Отец выглядит вполне себе ничего – лет на пятнадцать моложе, чем его шестьдесят годков, он озабочен редеющими волосами и физической формой, ходит пружинящим шагом, и я переняла у него походку. Мы похожи внешне, ходим одинаково, любим каламбуры и остроты, но при этом почти не можем общаться. Всегда немного смущаемся в присутствии друг друга, словно каждый знает какую-то страшную тайну в наших отношениях, но не может о ней говорить. Что это за тайна? Я помню, как он постукивал в стену между спальнями, чтобы успокоить меня, помочь побороть страх перед темнотой. Помню, как он менял мне простынки, когда в возрасте трех лет я писалась в кровать, как подавал мне горячее молоко, когда мне было восемь, и я страдала бессонницей. Помню, как-то раз он сказал, после того как я стала свидетелем жуткой ссоры между родителями, что они останутся вместе «ради меня»… но было ли что еще – соблазнение несовершеннолетней или первородный грех, – моя заанализированная память так далеко не простирается. Иногда запах мыльного брусочка или какой-нибудь другой такой же вещицы домашнего быта внезапно вызывает давно забытые детские воспоминания. И тогда я задумываюсь – сколько других воспоминаний спрятаны в тайниках моего мозга; похоже, собственный мозг – последняя терра инкогнита, и я исполняюсь благоговения при мысли, что когда-нибудь там будут открыты новые миры. Представить только, потерянный континент Атлантида и все ушедшие под воду острова детства покоятся там и ждут, когда их обнаружат. Внутреннее пространство, которое мы никогда толком не исследовали. Миры внутри миров внутри миров. И самое замечательное то, что они ждут нас. Если нам не удается их открыть, то происходит так только потому, что еще не создали нужного для этого транспортного средства – космического корабля, субмарины или стихотворения, которые доставят нас к ним.

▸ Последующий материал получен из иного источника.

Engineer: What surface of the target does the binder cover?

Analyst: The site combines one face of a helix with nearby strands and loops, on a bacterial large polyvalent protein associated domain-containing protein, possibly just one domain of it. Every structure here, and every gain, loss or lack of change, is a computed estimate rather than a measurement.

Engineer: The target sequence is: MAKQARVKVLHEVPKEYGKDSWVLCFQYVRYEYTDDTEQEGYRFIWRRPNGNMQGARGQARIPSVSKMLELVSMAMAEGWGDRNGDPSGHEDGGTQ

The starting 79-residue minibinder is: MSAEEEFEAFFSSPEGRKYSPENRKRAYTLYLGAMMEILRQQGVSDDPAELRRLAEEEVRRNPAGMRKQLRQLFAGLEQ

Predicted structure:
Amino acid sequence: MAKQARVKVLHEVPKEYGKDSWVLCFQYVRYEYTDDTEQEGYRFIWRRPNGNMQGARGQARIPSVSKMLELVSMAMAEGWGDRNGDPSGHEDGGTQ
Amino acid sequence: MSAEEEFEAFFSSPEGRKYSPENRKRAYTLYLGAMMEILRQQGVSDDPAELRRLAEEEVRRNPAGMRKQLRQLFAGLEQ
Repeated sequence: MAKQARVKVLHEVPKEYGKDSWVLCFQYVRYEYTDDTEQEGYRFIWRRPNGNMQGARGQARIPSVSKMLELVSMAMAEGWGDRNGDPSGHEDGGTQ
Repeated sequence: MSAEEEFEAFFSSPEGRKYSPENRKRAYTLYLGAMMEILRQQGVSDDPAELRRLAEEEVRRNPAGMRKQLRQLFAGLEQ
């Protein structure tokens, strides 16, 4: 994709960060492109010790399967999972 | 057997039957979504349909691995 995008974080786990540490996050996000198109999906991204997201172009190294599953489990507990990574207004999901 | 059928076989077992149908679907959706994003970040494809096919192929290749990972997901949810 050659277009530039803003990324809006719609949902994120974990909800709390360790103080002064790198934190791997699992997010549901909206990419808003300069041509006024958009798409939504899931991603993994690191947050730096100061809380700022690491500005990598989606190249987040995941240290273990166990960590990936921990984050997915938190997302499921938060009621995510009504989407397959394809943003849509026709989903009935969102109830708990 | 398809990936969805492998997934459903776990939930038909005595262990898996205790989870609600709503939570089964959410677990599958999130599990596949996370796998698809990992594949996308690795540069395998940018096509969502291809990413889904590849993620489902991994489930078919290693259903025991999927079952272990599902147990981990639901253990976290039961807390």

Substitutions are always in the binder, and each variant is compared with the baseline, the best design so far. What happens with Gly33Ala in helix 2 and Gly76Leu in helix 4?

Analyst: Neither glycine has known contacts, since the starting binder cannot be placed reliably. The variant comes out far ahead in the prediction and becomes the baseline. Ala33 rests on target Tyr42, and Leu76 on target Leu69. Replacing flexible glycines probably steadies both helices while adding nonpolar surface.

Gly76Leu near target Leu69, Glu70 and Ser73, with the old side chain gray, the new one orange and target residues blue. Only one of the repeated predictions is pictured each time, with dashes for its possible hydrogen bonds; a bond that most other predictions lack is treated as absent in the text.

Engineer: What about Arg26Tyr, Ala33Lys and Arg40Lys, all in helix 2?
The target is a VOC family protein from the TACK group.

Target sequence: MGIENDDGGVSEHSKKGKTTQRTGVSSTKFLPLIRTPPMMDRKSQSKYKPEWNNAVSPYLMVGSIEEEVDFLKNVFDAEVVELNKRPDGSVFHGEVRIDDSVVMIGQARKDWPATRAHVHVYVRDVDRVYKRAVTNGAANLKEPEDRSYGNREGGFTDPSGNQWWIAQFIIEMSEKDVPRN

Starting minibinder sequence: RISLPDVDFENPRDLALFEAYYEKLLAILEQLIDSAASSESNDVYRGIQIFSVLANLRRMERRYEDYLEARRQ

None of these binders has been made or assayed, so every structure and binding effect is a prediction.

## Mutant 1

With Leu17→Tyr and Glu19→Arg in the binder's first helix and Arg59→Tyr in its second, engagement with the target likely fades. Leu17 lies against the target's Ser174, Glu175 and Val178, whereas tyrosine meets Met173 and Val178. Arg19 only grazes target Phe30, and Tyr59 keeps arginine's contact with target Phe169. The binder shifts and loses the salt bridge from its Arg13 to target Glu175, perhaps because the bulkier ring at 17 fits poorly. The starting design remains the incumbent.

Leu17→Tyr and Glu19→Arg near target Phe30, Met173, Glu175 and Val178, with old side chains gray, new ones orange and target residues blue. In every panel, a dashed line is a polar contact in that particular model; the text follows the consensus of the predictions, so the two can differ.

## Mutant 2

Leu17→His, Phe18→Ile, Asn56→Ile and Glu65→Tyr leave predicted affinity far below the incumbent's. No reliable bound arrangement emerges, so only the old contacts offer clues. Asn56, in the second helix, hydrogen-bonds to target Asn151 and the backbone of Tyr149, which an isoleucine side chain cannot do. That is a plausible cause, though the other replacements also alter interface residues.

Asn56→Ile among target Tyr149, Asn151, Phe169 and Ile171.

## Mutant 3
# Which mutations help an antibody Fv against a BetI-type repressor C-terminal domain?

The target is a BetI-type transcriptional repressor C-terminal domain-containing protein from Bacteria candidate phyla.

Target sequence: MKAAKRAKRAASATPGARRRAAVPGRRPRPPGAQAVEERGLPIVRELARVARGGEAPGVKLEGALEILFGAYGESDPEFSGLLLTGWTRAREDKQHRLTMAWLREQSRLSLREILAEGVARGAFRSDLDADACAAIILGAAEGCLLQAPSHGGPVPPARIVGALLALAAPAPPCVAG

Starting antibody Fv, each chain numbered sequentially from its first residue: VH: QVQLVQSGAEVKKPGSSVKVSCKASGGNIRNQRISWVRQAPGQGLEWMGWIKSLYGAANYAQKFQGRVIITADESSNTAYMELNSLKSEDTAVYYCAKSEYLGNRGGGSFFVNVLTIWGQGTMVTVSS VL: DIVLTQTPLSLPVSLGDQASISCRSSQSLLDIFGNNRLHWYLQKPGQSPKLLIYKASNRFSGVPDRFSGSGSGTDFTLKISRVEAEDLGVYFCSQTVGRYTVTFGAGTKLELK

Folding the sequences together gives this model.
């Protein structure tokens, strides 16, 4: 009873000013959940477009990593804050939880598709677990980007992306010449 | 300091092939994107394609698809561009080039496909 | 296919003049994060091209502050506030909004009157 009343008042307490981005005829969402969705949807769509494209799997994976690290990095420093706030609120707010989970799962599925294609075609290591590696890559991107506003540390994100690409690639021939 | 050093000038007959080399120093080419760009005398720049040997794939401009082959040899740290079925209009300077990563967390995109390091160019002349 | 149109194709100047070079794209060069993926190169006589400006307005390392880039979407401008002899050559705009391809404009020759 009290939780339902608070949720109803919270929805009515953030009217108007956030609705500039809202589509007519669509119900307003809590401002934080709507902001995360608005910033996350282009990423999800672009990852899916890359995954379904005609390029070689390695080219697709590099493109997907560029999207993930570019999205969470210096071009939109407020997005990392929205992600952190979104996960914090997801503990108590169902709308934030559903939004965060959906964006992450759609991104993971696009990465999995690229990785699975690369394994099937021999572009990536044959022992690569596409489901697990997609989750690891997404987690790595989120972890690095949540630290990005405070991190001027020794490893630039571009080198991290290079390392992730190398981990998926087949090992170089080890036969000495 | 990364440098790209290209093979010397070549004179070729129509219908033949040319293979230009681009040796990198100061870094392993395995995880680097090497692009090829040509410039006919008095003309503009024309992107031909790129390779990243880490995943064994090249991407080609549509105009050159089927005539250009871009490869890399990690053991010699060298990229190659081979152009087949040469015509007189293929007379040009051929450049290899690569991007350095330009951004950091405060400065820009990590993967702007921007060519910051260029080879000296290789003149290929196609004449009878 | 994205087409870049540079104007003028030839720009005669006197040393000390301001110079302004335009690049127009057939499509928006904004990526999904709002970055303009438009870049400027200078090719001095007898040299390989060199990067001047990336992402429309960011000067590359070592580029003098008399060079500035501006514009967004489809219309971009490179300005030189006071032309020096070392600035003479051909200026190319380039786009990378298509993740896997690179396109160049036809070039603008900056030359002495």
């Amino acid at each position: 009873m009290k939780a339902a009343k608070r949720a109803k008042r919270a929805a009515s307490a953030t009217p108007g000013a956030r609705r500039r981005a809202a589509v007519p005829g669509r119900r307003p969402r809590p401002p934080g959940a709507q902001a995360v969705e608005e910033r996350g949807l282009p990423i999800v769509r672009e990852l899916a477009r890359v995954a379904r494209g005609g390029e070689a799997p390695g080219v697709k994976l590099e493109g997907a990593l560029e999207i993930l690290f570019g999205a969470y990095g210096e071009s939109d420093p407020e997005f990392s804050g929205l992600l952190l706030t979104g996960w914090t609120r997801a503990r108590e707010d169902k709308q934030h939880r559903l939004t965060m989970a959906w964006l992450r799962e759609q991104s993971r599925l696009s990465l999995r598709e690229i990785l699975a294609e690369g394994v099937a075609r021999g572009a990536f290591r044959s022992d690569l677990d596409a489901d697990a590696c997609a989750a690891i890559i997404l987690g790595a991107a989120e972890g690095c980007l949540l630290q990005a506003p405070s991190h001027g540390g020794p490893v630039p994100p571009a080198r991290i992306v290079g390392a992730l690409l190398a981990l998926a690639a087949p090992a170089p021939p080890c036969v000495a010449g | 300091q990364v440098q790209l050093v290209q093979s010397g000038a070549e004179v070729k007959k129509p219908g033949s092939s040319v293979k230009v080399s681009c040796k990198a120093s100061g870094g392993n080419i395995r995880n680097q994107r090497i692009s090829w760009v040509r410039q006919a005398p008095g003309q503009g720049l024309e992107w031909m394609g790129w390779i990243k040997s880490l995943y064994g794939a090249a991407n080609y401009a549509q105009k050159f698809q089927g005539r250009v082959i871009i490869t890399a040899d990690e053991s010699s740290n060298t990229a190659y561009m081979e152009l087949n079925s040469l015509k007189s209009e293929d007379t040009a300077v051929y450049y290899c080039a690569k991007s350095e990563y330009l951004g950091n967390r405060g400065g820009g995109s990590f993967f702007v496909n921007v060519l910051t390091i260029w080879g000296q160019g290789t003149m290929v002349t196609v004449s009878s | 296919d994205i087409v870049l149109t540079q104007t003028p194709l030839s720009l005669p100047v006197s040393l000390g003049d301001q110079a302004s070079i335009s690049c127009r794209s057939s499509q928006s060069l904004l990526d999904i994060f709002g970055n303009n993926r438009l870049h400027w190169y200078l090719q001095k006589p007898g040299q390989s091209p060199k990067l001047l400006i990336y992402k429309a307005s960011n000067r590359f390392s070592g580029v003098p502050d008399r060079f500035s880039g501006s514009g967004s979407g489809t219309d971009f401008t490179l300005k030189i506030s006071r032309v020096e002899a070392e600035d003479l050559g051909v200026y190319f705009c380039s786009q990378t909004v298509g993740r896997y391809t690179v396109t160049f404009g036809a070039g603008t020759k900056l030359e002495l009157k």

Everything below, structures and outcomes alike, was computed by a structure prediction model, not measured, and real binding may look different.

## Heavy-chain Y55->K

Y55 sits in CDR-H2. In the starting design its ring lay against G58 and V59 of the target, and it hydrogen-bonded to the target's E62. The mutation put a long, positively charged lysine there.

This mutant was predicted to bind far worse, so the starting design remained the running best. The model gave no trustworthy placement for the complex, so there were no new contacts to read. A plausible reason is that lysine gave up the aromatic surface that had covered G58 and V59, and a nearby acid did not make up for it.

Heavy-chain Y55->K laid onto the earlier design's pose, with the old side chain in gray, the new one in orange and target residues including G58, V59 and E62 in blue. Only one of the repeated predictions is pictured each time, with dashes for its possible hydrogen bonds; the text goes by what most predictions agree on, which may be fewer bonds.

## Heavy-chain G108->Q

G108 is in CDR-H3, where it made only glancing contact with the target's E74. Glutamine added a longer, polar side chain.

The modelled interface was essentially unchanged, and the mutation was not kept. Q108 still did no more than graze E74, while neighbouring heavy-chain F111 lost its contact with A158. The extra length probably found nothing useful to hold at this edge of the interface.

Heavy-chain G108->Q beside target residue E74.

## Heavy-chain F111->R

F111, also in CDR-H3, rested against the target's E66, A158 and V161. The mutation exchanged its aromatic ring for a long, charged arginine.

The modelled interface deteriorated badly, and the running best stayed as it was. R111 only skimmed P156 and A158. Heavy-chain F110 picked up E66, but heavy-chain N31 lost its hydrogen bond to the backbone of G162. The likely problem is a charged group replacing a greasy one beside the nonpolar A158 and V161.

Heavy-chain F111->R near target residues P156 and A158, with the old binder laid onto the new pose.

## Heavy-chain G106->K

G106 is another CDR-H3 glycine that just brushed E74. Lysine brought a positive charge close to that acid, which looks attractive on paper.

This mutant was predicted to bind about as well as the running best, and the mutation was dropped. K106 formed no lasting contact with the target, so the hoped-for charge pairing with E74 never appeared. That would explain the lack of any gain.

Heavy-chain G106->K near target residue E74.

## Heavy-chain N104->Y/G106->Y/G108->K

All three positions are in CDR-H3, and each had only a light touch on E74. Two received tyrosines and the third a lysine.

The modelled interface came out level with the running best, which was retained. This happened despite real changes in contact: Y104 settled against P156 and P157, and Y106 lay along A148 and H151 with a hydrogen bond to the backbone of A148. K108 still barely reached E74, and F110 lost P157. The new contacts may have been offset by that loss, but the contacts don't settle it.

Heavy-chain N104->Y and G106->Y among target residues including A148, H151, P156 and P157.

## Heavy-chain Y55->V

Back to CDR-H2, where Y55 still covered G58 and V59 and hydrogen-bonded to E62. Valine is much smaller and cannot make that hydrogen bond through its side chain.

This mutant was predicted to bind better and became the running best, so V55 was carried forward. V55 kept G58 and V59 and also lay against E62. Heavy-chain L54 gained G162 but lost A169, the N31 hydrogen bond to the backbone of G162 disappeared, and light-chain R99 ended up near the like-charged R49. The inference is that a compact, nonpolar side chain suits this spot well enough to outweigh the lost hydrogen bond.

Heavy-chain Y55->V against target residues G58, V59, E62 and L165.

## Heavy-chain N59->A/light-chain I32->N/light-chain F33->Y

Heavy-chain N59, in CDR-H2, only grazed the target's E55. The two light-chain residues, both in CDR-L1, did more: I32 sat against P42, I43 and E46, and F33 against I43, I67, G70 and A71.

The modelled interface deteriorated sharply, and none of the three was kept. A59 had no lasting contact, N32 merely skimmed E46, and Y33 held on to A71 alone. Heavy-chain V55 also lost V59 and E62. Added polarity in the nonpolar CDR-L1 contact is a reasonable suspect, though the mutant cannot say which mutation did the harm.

Я пишу отчасти и по этой причине. Как иначе мне узнать, что я думаю, если я не увижу, что пишу? Мои сочинения – это субмарина или космический корабль, который доставляет в неизвестные миры в моей голове. И это путешествие бесконечно и неисчерпаемо. Если я научусь строить подходящее транспортное средство, то найду и другие территории. И каждое новое стихотворение – новый корабль, либо погружающийся глубже, либо поднимающийся выше, чем предыдущий.

Брак с Брайаном закончился, вероятно, в тот день, когда я шла по улицам Тихуаны с моим остряком-отцом. Мой отец из кожи вон лез, чтобы казаться веселым и полезным, но я по уши погрузилась в чувство вины. Передо мной стояла дилемма: если останусь с Брайаном и еще раз попытаюсь жить с ним, то сойду с ума или по меньшей мере почти потеряю собственное «я». Но если я оставлю его один на один с безумием в руках докторов, то брошу его как раз в тот момент, когда ему больше всего нужна моя помощь. В некотором роде это предательство. Все сводилось к выбору между собой и ним, я выбрала себя. Чувство вины, связанное с таким выбором, до сих пор не отпускает меня. Где-то в глубинах подсознания (со всеми затопленными воспоминаниями детства) живет величественный образ идеальной женщины, этакой еврейской Гризельды. Она и Руфь, и Эсфирь, и Иисус, и Мария в одном лице. Она всегда подставляет еще одну щеку для удара. Она проводник, сосуд, у нее нет собственных желаний или потребностей. Когда муж бьет ее, она его понимает. Когда он болеет, она выхаживает его. Когда болеют дети, она выхаживает их. Она готовит, содержит дом, управляется в лавке, ведет учет, выслушивает проблемы всех и каждого, посещает кладбище, пропалывает сорняки, сажает деревья в саду, драит полы и тихо сидит на верхнем балконе в синагоге, пока мужчины читают молитвы, в которых утверждается неполноценность женщин. Ей доступно абсолютно все, кроме самосохранения. И я втайне стыжусь, что не похожа на нее. Хорошая женщина могла бы посвятить свою жизнь заботам о свихнувшемся муже. Я не была хорошей женщиной. У меня в жизни была масса других дел.

Но если я пренебрегла своими обязанностями в отношении Брайана, то мне это воздалось сторицей с Чарли Филдингом. Из одного только чувства мазохизма – хорошего, здорового, «нормального женского мазохизма» – вам не превзойти моих отношений с Чарли (начавшихся сразу же после разрыва с Брайаном). Интересно, что мы всегда следующему любовнику отдаем весь избыток чувств от предыдущего. Психологический вариант «склизких вторых».